**Task details**. Your answer should consist of each line below that contains the string "chains".

[Records provided Boundary: Start]

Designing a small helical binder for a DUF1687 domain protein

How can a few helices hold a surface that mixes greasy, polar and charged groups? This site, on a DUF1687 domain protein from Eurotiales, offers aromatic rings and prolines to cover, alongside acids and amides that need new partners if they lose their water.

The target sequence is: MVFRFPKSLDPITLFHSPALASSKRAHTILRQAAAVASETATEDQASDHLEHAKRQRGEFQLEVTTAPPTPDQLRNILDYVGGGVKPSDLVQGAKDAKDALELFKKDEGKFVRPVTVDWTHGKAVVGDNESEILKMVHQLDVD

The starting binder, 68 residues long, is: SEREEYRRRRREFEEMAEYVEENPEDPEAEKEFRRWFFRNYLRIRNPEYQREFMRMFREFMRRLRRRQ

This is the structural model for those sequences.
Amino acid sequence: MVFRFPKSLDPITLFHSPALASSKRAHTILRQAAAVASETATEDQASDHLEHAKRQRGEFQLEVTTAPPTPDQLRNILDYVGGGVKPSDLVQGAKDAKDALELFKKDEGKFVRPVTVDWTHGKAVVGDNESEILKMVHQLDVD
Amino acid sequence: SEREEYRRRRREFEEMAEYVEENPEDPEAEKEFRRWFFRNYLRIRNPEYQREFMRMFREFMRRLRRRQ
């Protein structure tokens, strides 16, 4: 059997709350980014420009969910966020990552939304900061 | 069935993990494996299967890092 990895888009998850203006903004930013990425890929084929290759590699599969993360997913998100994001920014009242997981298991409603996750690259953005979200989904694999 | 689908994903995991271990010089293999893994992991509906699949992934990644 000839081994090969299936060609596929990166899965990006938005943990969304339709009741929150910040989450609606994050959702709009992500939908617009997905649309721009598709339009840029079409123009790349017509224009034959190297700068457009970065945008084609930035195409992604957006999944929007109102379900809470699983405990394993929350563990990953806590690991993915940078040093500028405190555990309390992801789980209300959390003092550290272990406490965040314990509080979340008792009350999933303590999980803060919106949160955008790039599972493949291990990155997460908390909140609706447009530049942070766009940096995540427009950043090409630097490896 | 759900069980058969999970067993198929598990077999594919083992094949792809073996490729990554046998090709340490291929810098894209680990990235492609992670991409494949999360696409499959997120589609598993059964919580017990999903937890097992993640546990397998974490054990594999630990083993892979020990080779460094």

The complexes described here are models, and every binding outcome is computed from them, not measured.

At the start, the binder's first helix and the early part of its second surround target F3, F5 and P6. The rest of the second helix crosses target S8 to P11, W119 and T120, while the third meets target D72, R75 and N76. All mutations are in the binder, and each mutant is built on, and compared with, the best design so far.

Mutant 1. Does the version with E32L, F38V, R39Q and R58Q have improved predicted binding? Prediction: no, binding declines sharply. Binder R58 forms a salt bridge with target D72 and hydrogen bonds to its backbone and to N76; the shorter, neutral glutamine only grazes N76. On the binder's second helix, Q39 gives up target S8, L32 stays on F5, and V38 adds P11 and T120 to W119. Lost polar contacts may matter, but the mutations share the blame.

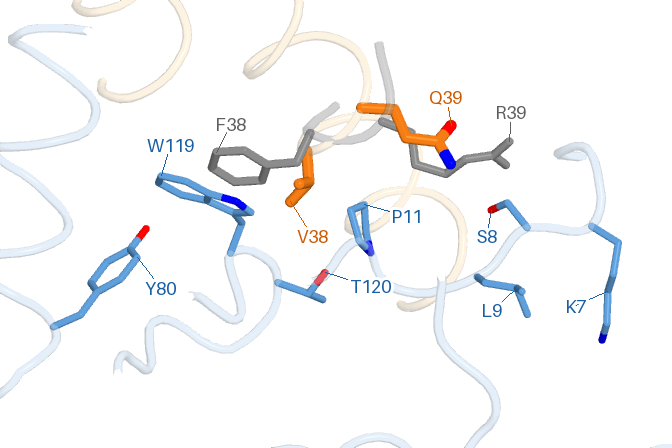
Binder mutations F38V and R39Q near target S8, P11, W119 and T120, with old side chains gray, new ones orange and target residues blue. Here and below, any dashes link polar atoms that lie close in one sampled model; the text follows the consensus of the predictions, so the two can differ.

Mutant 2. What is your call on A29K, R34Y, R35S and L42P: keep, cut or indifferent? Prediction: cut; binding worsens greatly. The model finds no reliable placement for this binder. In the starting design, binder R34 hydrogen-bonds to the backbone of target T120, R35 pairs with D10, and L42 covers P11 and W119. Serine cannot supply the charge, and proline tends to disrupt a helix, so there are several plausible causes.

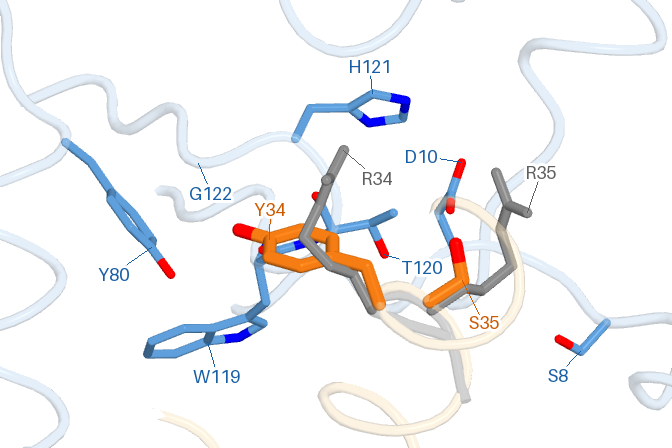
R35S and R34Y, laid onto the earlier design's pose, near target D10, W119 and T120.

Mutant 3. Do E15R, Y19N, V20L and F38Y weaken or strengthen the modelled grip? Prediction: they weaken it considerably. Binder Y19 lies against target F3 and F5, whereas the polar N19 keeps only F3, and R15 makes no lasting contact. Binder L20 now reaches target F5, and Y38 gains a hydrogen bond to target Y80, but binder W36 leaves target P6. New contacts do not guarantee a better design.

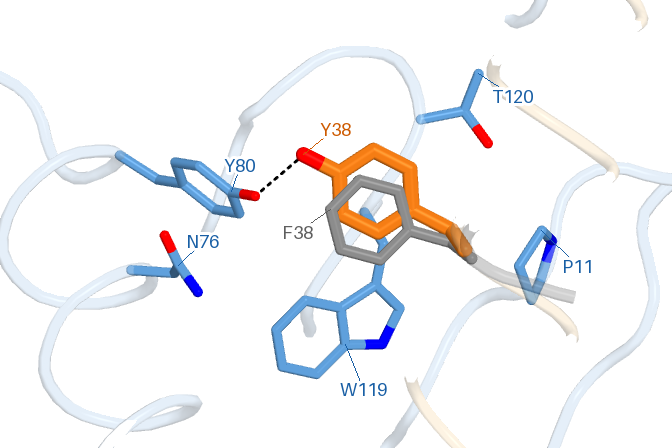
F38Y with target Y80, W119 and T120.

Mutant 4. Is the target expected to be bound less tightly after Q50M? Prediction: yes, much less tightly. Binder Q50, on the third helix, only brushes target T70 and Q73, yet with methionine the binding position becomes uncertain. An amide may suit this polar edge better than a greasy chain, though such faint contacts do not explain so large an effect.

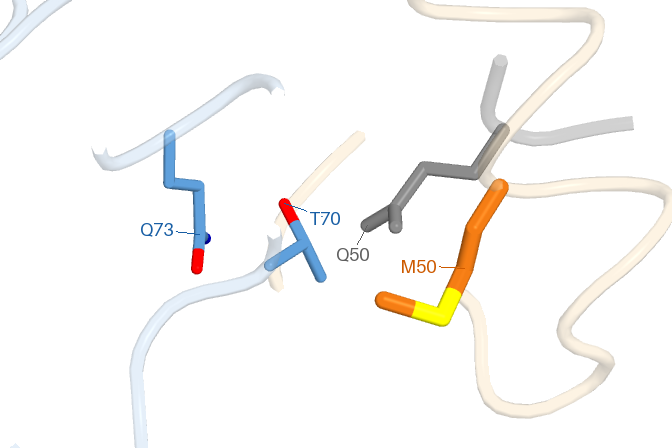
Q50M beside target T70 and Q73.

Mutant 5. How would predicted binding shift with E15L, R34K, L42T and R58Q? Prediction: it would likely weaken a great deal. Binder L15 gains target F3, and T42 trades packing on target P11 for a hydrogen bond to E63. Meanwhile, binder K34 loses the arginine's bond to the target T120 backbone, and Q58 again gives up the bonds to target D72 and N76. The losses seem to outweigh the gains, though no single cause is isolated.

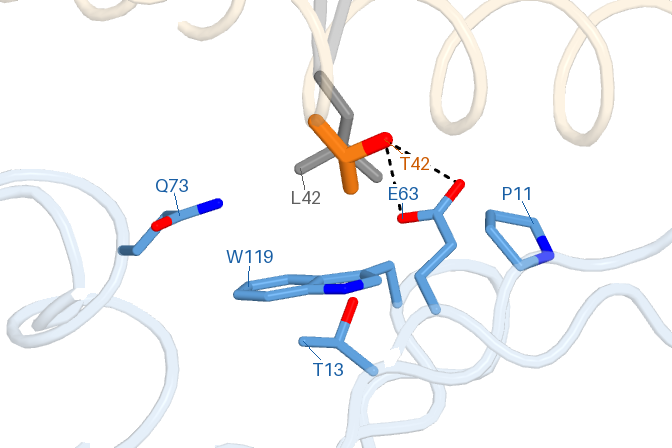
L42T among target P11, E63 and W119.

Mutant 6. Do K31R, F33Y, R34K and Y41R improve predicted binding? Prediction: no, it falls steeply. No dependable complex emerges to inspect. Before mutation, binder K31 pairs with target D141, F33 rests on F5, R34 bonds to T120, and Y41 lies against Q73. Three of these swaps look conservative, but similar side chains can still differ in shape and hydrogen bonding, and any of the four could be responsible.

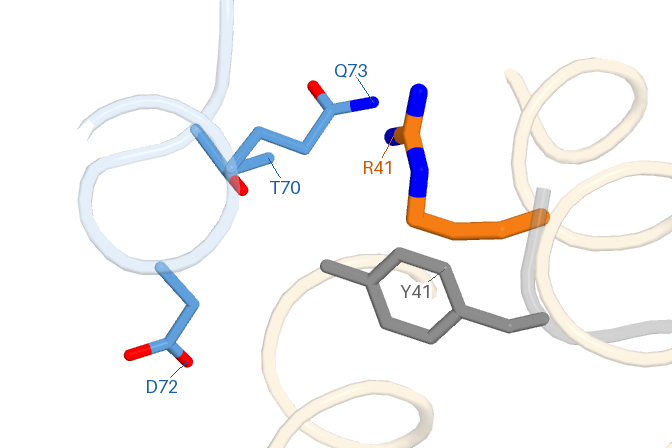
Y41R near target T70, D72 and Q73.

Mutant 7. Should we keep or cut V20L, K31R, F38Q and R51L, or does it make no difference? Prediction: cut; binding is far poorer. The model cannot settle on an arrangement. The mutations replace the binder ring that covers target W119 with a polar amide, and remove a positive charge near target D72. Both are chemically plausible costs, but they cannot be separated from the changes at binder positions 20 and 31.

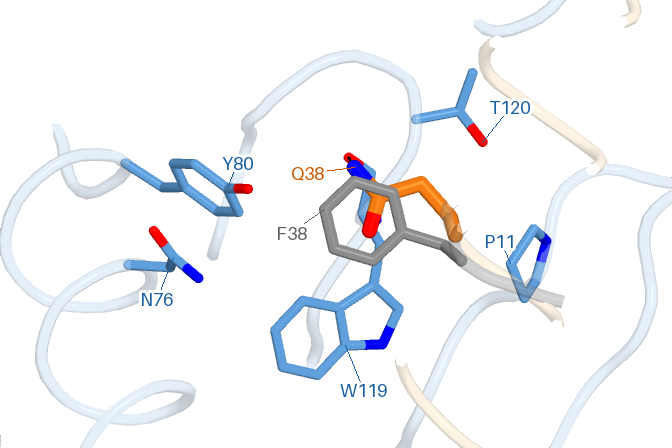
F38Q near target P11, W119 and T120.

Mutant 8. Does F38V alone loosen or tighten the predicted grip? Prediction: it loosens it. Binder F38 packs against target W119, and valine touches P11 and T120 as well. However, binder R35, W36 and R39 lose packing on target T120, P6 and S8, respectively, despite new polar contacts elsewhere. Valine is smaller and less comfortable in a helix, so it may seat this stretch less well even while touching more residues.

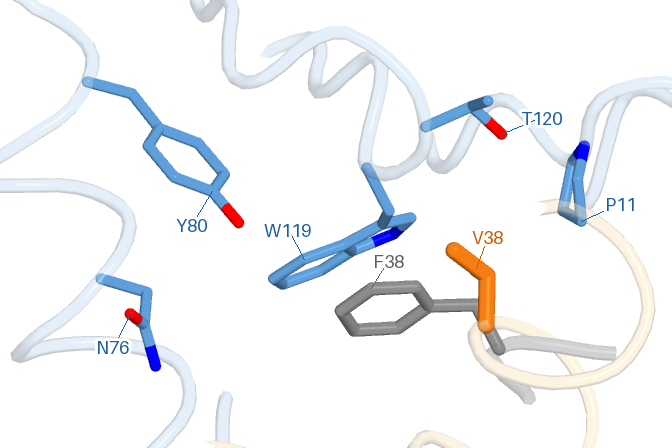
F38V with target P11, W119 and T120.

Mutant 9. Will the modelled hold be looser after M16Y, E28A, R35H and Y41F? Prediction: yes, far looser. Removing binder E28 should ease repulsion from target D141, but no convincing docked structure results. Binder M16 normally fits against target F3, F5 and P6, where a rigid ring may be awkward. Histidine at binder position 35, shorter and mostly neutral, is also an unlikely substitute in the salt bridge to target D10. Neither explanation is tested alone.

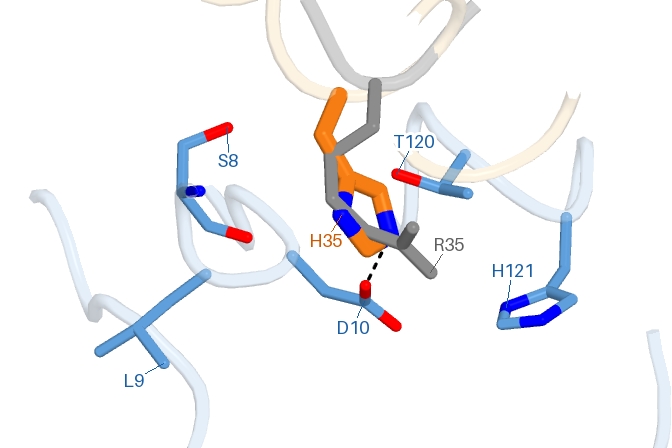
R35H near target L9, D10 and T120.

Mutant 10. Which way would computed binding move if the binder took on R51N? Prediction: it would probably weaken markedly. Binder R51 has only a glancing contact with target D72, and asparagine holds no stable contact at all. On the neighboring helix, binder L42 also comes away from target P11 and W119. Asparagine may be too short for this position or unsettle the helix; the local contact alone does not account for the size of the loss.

[Records provided Boundary: End]

**Answer box**.
Binder mutations F38V and R39Q near target S8, P11, W119 and T120, with old side chains gray, new ones orange and target residues blue. Here and below, any dashes link polar atoms that lie close in one sampled model; the text follows the consensus of the predictions, so the two can differ.
Mutant 6. Do K31R, F33Y, R34K and Y41R improve predicted binding? Prediction: no, it falls steeply. No dependable complex emerges to inspect. Before mutation, binder K31 pairs with target D141, F33 rests on F5, R34 bonds to T120, and Y41 lies against Q73. Three of these swaps look conservative, but similar side chains can still differ in shape and hydrogen bonding, and any of the four could be responsible.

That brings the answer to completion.